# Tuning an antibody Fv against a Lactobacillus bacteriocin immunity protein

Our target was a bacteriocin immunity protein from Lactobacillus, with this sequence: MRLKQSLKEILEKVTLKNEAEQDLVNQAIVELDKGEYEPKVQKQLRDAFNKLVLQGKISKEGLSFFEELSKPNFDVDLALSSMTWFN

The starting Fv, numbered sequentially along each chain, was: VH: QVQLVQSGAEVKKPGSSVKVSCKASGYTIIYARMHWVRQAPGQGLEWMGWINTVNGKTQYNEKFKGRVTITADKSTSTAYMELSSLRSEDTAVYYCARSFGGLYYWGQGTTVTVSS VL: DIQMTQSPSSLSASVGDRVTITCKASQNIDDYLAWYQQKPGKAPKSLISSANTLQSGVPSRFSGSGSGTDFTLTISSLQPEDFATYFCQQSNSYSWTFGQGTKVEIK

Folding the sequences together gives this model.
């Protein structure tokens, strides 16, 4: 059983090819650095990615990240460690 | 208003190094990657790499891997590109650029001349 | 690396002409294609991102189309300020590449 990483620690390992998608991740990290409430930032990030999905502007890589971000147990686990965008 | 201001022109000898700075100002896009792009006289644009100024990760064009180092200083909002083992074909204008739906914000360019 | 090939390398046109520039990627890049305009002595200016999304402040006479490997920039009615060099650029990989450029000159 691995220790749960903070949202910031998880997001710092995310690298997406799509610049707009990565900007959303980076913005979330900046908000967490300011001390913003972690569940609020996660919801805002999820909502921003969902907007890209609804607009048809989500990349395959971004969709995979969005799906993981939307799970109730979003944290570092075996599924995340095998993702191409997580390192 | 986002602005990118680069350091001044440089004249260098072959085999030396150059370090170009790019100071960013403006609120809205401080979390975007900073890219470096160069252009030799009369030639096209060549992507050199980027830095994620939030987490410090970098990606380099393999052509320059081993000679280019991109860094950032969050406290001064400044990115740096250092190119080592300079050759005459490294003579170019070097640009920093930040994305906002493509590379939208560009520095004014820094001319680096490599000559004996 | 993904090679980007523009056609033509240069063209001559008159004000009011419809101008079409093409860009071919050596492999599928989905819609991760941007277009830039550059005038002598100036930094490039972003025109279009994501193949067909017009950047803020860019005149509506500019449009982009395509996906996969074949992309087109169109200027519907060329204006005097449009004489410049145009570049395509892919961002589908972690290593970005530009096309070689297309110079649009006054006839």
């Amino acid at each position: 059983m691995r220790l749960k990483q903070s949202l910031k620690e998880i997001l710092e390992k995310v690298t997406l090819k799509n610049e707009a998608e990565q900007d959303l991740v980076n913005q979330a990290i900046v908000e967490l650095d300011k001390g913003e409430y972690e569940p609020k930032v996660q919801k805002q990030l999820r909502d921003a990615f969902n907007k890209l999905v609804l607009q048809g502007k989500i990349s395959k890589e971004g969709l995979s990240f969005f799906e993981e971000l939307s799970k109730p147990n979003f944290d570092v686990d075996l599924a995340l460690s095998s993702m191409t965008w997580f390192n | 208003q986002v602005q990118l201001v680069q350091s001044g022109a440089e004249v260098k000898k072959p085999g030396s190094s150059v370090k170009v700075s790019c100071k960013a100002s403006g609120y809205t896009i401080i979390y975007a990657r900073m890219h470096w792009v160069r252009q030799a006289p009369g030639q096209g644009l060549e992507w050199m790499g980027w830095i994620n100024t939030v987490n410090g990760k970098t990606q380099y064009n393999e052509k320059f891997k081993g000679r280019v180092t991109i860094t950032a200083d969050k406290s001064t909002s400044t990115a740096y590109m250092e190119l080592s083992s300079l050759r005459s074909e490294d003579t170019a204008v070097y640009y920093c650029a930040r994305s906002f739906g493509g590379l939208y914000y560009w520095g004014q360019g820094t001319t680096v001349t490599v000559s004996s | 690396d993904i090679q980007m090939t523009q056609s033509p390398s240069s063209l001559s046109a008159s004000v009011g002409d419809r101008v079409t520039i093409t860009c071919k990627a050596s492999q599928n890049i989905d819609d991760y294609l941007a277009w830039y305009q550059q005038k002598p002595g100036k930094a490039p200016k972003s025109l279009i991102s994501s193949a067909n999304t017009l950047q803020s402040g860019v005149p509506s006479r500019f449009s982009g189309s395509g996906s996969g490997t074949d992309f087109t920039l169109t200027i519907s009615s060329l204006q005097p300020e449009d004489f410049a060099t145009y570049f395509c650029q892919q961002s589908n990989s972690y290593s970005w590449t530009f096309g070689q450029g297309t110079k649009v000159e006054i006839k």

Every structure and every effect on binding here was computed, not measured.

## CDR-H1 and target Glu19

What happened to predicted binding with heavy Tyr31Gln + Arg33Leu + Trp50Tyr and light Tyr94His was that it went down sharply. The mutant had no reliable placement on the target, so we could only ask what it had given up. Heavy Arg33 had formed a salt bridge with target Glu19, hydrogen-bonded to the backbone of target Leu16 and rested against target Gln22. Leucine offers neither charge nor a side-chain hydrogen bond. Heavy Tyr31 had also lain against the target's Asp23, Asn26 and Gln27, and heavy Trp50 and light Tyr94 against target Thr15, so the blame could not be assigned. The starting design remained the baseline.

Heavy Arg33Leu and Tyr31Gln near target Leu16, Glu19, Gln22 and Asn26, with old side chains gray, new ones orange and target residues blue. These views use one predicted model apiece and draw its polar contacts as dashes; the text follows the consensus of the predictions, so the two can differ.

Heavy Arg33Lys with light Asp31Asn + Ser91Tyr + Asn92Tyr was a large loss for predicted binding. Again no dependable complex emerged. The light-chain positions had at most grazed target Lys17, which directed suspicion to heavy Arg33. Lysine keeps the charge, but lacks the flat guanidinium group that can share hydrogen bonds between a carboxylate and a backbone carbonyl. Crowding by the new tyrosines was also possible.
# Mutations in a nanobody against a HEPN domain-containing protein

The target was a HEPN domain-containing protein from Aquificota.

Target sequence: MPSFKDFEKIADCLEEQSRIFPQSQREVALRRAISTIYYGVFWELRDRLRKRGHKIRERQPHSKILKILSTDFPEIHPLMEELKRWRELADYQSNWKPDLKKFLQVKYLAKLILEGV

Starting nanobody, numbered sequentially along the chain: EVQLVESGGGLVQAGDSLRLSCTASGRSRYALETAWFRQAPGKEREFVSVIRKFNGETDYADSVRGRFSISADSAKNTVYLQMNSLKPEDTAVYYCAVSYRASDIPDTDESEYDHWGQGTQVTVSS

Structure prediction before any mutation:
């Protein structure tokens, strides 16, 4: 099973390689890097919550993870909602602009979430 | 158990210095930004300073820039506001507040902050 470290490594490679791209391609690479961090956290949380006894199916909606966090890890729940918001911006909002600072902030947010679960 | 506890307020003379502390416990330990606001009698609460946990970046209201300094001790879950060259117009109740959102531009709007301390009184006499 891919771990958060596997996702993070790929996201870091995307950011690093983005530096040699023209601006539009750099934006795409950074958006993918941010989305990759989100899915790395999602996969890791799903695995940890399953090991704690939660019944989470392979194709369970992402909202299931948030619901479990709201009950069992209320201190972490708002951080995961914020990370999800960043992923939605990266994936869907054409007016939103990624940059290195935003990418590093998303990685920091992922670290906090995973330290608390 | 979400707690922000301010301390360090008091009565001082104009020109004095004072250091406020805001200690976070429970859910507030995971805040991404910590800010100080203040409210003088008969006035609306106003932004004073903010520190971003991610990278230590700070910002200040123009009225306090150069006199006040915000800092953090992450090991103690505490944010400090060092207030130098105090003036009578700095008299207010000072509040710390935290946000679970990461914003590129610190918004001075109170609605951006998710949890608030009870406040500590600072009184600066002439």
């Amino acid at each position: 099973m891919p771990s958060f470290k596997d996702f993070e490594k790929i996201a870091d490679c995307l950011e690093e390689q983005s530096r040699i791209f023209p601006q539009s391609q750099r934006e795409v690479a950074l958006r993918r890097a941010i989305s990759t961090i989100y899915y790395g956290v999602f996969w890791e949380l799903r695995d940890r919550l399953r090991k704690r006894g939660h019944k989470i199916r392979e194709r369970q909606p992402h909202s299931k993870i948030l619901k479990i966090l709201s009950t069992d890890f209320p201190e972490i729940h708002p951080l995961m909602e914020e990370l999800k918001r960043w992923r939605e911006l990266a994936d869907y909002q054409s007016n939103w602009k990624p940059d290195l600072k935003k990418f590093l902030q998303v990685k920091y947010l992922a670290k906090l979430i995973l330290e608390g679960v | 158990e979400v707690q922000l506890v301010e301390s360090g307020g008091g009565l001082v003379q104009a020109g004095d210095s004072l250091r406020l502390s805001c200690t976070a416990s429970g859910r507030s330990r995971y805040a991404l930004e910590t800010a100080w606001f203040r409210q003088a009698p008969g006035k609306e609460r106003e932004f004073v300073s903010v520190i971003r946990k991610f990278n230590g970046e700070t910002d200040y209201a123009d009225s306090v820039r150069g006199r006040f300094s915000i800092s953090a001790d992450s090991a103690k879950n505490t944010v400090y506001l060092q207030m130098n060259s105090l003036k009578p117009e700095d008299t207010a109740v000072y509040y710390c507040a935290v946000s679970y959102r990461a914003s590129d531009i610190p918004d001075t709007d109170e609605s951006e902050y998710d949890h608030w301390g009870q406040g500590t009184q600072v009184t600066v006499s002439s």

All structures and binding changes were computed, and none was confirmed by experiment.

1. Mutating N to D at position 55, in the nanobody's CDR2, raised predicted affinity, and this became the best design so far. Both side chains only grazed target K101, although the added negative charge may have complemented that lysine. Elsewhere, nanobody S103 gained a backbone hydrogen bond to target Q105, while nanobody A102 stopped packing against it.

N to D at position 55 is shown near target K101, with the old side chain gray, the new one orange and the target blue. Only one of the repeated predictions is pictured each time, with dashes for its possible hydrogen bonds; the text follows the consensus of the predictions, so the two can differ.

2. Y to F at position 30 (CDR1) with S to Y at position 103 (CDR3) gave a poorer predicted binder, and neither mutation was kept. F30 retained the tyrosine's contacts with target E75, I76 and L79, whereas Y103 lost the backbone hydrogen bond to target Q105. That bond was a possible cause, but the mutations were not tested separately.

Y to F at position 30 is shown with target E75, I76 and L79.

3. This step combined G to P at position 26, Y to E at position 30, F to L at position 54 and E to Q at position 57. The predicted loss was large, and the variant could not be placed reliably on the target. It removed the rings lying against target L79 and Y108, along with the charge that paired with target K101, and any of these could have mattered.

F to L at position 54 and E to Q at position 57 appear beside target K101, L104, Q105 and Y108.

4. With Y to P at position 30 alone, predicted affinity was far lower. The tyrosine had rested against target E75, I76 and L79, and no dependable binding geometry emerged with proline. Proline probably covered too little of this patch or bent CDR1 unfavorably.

__Aim of the task__: Reproduce, please, the lines of the material from its first line down to the line containing "Folding the sequences", keeping both ends and nothing beyond them.

__Output of the task__:
# Tuning an antibody Fv against a Lactobacillus bacteriocin immunity protein

Our target was a bacteriocin immunity protein from Lactobacillus, with this sequence: MRLKQSLKEILEKVTLKNEAEQDLVNQAIVELDKGEYEPKVQKQLRDAFNKLVLQGKISKEGLSFFEELSKPNFDVDLALSSMTWFN

The starting Fv, numbered sequentially along each chain, was: VH: QVQLVQSGAEVKKPGSSVKVSCKASGYTIIYARMHWVRQAPGQGLEWMGWINTVNGKTQYNEKFKGRVTITADKSTSTAYMELSSLRSEDTAVYYCARSFGGLYYWGQGTTVTVSS VL: DIQMTQSPSSLSASVGDRVTITCKASQNIDDYLAWYQQKPGKAPKSLISSANTLQSGVPSRFSGSGSGTDFTLTISSLQPEDFATYFCQQSNSYSWTFGQGTKVEIK

Folding the sequences together gives this model.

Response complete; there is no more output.